Over the last few days many of the big-name free agents have agreed to sign with teams — Dwight Howard to the Houston Rocket, Andre Iguodala to the Golden State Warriors, Josh Smith to the Detroit Pistons. In their wakes, the second tier of free agents will sign with teams who didn’t land the big names. We’ve seen this already with guys like Jose Calderon, O.J. Mayo, Kevin Martin, etc.
What comes next will involve the New York Knicks, who have been fairly quiet during recent days. It kind of had to be that way. They gave J.R. Smith the maximum amount of money they could with his Early Bird Rights, and they used part of their Mini-Mid-Level Exception to re-sign Pablo Prigioni. They’ve handled their biggest business, and now they’ll have to wait to see who’s available to fill out their remaining positions of need.
The Knicks are in the market for a third point guard (after all, Prigioni is 36-years old), another wing player, and a back-up big man, center or power forward. Here are three players in the Knicks price range that they consider signing for those positions:
1.) Guard: A.J. Price
Price has been quietly decent during his four-year career, so it’s possible that he could receive an offer outside of the Knicks’ pay range. However, throughout his career, Price has never made over $900,000 in a season. Accepting the veteran’s minimum from the Knicks would actually be a pay raise for him. According to the CBA, Price would make $1.02 million this season at the minimum, and the Knicks could offer that and a winning situation (which he may desire after a season with the Washington Wizards).
For his career, Price is only a 32% three-point shooter, but last year he knocked down 35% of his attempts from beyond the arc, and the Knicks have a decent track record turning iffy shooters into reliable ones (see: Anthony, Carmelo; Shumpert, Iman). As a starter for 22 games last season, Price managed 9 points, 2.5 rebounds, and 4.7 assists for the Wizards. The Wizards were the same offensively with him on the floor versus on the bench and slightly better defensively when he played. He has good size at 6’3″, 185 lb. and could play in small-ball lineups with Prigioni sharing back-court time with him. He’s young and has starting experience which means, if necessary, the Knicks could rely on him to play serious minutes if a situation demands it.
2.) Wing: Mickael Pietrus
The crop of remaining wing players isn’t quite as rich, but there some potential finds in there for the Knicks. For whatever reason, Mickael Pietrus hasn’t been able to stick with one team for the last three seasons, but he’s been productive pretty much everywhere he’s been. Pietrus was a huge part of some good playoff teams in Golden State and Orlando years ago, and even played an important role for the Boston Celtics two seasons ago during their playoff run. He’s been on three teams in three years and hasn’t had a long-term contract in awhile; he should be available for the veteran’s minimum.

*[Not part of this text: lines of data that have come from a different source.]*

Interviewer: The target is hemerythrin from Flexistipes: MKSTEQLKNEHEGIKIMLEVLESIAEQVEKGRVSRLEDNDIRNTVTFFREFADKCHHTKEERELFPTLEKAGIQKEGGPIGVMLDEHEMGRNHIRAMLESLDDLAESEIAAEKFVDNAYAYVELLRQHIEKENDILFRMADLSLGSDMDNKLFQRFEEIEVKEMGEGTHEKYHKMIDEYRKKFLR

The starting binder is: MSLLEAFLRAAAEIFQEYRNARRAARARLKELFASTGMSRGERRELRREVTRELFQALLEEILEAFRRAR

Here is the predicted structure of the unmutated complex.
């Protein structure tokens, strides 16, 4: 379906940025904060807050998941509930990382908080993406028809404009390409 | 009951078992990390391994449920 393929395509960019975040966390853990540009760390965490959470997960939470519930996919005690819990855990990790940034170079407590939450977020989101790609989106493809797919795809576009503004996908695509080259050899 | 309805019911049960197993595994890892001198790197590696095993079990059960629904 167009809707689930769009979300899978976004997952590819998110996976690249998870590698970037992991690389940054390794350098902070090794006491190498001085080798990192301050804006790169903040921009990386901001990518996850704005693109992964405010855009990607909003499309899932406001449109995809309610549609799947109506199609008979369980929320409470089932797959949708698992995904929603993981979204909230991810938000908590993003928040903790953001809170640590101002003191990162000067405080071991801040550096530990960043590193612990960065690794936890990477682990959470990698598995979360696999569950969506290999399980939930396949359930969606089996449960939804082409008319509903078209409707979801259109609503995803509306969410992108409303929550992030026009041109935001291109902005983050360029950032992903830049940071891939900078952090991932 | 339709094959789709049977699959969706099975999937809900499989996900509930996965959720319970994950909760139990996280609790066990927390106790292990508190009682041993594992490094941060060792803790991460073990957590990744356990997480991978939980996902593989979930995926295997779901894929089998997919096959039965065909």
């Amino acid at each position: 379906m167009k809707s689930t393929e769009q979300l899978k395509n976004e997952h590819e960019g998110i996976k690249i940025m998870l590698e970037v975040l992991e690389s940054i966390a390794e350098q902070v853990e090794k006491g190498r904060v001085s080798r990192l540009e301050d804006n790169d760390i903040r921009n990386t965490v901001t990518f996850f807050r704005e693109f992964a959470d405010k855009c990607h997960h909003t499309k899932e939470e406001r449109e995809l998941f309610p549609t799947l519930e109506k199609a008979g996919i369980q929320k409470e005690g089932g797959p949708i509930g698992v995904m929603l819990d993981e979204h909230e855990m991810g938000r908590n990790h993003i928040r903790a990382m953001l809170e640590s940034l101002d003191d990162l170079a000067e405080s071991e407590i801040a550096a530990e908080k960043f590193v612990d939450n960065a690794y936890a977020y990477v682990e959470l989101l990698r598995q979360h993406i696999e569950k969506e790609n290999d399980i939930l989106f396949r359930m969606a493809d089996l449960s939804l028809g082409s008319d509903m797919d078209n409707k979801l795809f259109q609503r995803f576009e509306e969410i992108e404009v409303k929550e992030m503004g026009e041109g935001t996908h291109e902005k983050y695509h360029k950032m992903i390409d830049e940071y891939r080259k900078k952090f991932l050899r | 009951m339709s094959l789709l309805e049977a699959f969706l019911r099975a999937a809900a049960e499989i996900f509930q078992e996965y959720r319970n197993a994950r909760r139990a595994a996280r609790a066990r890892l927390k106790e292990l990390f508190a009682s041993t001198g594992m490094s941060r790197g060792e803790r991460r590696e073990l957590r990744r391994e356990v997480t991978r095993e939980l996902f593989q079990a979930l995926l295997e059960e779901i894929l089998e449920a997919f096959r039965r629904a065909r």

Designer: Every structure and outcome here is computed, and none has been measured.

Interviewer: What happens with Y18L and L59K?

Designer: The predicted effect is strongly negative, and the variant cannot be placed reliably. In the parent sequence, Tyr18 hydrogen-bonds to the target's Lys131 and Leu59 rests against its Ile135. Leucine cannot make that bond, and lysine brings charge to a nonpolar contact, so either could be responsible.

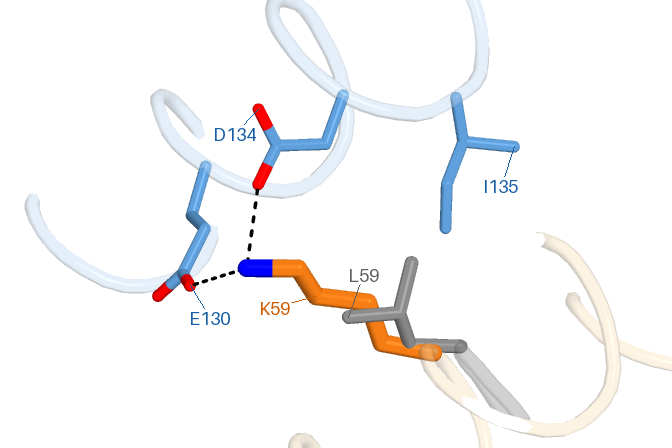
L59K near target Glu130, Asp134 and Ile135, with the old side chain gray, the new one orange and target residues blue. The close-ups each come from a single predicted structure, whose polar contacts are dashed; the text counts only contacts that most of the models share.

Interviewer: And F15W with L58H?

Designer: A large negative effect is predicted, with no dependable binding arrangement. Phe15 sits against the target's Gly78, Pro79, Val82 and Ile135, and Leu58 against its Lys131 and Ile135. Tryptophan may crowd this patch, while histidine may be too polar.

Pietrus has always been a capable shooter, averaging over 35% from downtown for his career. His 3FG numbers have been declining recently, but his career has shown that he’s a reliable option from beyond the arc. He’s a willing rebounder for his size, can defend when he puts his mind to it, and doesn’t require minutes or much usage on the court. The Knicks have Anthony, Shumpert, Smith, and Tim Hardaway Jr. (if he plays well) to trot out on the wings, but having a little insurance for a 3-and-D player would be helpful to have stored on the bench.
3.) Center: Ronny Turiaf
Outside of Chandler, the Knicks don’t have many big men who want to do big-men things. Amar’e Stoudemire and Andrea Bargnani are big players, but offensive-minded and defensively averse. Ronny Turiaf only wants to do big man things. He’s not the prettiest player to watch, but there’s no doubting how hard Turiaf plays. He’s a legitimately great shot-blocker (2.6 per 36 minutes), rebounds well (7.7 per 36), and helps his teams defensively. He can knock down a mid-range jumper, but won’t look to often. Instead, he’ll set picks, roll to the basket, and look to dunk it ferociously.
Best yet, Turiaf is the best bench cheerleader perhaps in the NBA. He waves towels like no other, dances, screams, and gets legitimately happy for his teammates. He doesn’t need minutes (he gets injured often, unfortunately) and doesn’t complain about his role. For a Knicks team that will probably go small when Chandler’s not in the game, Turiaf would be a nice, legitimate big man to have waiting on the bench.